Je place cette lecture sous le signe de cette citation :« Modulation splendide de la douleur, le chant recoud ce que le cri déchire » (
Carole Martinez,
du domaine des murmures).
Je déplore l'absence d'indication concernant l'original sur la page de copyright. On sait néanmoins qu'il s'agit de traduction (très certainement du roumain) et que le sous-titre est « et autres poèmes ». On peut donc, en l'absence de précision de la part de l'éditeur ou du traducteur et préfacier
Jean-Pierre Vallotton, déduire qu'il s'agit d'une anthologie de poèmes de
Ion Caraion et non d'un recueil publié en tant que tel.
Je ne connais pas assez l'oeuvre poétique prolifique (elle s'étend sur plus de quatre décennies puisque le début littéraire date de 1943, avec « Panopticum ») de
Ion Caraion pour juger de la pertinence de la sélection, mais les choix de Jean-Pierre Vollotton ont comme fil rouge cette notion de chant de douleur. Comme il s'en explique dans la préface : la quête du poète est une « quête éperdue qui, sous le ressac imperturbable du temps, conduit aussi fatalement à la souffrance : « (...) les eaux roulent dans l'éternité,/comme la forme de la pensée vers la fin de la douleur. » […] Dès lors, en pleine conscience de la faillite générale, quelle attitude le poète va-t-il adopter ? Quels accents donner à son oeuvre ? […] «Chanter en vain/l'indéfectible éloge de la beauté ? » Bien : chantons. Mais que le chant se déploie la mesure de l'univers, obscur et clairvoyant, multiple et solitaire, inespéré, désespérant. Puisque douleur il y a, que le poème se fasse chant de la douleur humaine, fraternité dans la souffrance – germe ténu de l'espoir ».
Force est de constater que la douleur chez
Ion Caraion n'est pas que métaphysique. En effet, le poète a passé onze ans en tout en prison, chose que
Jean-Pierre Vallotton évoque à peine, au détour d'une phrase en mentionnant que « Sommeil » « appartient également aux poèmes d'incarcération ».
J'ai cherché à en savoir plus avec ce que j'avais sous la main. Ainsi
Nicolae Manolescu, dans
Istoria critică a literaturii române, commence par douter de la « postérité » de ce poète, auteur toutefois de plus d'une vingtaine de livres (pour la plupart des recueils de poésie) tous publiés « avec l'accord personnel de Nicolae Ceaușescu ». Par delà quelques considérations assez elliptiques sur les relations troubles qu'a entretenues le poète avec le régime communiste, il importe de retenir que le critique littéraire, n'apprécie pas trop cette poésie.

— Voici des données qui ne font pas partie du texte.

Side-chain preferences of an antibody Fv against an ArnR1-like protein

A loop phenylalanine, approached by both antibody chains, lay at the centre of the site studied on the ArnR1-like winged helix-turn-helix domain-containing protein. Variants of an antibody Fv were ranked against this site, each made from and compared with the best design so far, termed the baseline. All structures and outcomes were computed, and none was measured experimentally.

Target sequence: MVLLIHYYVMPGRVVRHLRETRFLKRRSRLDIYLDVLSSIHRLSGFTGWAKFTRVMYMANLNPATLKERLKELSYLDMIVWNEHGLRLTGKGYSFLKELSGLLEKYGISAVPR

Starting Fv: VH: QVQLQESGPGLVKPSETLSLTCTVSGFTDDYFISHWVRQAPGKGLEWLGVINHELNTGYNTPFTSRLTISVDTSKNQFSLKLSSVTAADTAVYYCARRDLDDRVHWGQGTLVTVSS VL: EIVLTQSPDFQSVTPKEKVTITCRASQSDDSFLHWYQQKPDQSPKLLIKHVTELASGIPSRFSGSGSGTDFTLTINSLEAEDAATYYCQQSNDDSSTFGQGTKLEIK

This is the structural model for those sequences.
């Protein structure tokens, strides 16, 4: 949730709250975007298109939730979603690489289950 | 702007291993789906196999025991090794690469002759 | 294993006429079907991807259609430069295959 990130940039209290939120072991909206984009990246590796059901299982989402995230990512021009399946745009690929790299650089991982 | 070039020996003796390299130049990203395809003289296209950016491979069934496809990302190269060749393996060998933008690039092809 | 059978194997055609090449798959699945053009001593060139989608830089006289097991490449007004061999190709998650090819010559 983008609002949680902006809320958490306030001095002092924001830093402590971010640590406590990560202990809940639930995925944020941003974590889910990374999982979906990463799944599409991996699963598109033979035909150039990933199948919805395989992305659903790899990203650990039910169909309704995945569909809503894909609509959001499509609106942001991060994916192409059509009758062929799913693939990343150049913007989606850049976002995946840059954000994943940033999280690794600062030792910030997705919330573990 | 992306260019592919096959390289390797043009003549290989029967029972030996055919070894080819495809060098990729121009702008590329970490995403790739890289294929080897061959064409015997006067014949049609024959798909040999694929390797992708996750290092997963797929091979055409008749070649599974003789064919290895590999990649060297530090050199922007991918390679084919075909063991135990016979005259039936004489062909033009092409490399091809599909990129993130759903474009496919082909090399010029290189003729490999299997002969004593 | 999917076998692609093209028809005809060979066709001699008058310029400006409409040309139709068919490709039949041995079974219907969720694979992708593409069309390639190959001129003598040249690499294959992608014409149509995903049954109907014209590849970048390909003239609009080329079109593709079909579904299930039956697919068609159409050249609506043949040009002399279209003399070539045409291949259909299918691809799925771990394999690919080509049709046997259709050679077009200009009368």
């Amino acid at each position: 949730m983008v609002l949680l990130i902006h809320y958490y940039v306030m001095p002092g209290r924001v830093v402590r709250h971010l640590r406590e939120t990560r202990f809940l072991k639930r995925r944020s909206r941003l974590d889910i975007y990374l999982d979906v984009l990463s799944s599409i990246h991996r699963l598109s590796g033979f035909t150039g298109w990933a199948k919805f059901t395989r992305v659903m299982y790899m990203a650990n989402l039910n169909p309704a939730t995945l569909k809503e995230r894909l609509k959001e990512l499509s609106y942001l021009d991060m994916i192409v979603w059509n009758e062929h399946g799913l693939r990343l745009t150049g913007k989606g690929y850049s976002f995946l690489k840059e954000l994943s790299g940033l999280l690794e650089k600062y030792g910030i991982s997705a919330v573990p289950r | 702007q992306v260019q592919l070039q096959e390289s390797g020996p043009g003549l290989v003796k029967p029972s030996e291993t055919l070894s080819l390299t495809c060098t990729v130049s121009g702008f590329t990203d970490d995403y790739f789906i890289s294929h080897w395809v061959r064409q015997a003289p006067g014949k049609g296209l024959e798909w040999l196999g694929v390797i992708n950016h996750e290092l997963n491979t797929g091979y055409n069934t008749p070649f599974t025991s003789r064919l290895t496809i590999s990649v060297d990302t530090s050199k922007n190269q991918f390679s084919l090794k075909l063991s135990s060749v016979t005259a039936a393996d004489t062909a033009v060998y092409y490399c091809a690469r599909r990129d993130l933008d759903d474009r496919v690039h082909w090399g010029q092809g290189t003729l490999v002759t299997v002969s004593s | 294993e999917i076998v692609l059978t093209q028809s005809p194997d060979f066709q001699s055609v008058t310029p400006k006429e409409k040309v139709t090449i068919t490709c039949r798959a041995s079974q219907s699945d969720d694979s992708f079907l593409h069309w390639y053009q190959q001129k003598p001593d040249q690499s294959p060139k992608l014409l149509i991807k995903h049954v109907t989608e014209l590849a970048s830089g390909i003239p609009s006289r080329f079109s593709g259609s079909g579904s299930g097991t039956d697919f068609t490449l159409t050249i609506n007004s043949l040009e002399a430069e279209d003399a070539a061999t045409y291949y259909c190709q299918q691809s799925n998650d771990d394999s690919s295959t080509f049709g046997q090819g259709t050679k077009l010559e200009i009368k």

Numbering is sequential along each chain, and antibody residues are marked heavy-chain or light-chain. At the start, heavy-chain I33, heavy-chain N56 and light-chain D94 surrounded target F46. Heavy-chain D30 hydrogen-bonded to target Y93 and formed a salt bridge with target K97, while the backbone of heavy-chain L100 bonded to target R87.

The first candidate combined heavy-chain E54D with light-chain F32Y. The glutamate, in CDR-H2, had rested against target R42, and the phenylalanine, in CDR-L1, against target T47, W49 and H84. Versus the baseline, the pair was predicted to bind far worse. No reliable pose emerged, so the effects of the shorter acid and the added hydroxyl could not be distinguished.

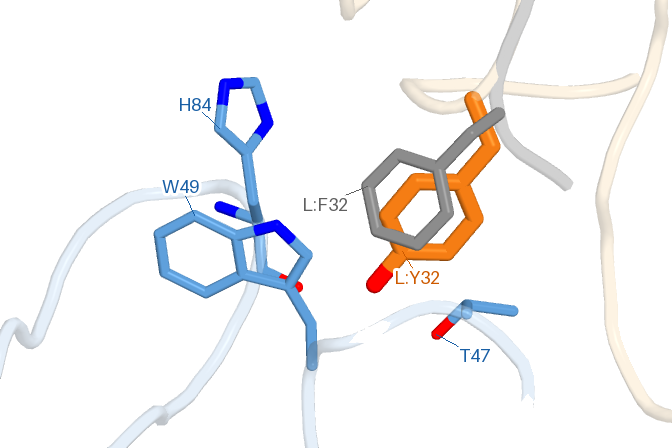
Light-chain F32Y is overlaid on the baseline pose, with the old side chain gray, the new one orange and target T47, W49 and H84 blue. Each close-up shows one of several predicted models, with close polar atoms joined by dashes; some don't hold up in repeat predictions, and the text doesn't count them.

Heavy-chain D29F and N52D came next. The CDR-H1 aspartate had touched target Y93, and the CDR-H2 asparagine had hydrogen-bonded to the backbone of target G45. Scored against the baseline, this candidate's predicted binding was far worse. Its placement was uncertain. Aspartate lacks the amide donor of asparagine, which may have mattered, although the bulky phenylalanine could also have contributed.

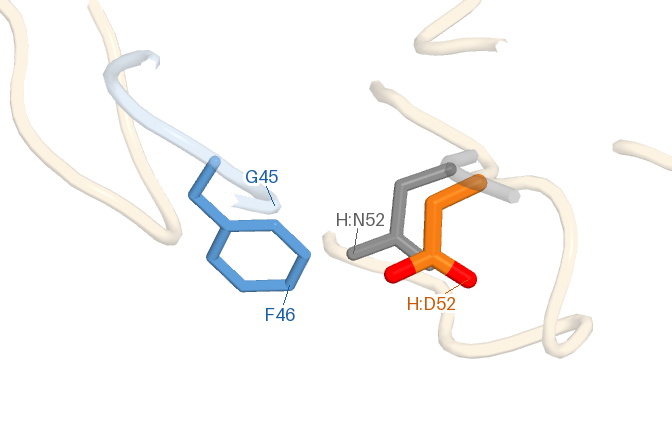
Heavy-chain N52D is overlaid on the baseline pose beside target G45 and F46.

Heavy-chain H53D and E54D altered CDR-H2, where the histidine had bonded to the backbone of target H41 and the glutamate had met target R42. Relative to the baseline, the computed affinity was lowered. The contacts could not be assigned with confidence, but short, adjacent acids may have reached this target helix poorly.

Pourtant, je vais vous traduire un passage dans lequel il constate lui aussi l'omniprésence de la douleur : « le plus inattendu est qu'une poésie [...] dans laquelle crie, comme chez Munch une conscience hantée par des anxiétés, tout à la fois paranoïaque et scindée, une poésie d'un expressionnisme natif, comme la respiration, peut prendre, par endroits, une tournure tout aussi spontanée, surréaliste ». (p. 925) Cela me semble pertinent à l'aune de ma lecture.
Sur sa vie et ses déboires politiques on en apprend plus chez
Marian Popa, dans le premier tome I de
Istoria literaturii române de azi pe mâine (2 volume). Je retiens pour vous ici, car cela m'apparaît finalement anecdotique (sic!) par rapport aux accents universels de sa poésie, simplement qu'il fut l'ami de
Virgil Ierunca et de son épouse
Monica Lovinescu.
Le poème qui donne le titre est à découvrir pages 41 à 48, tandis que mon poème préféré est « Continûment la discontinuité ».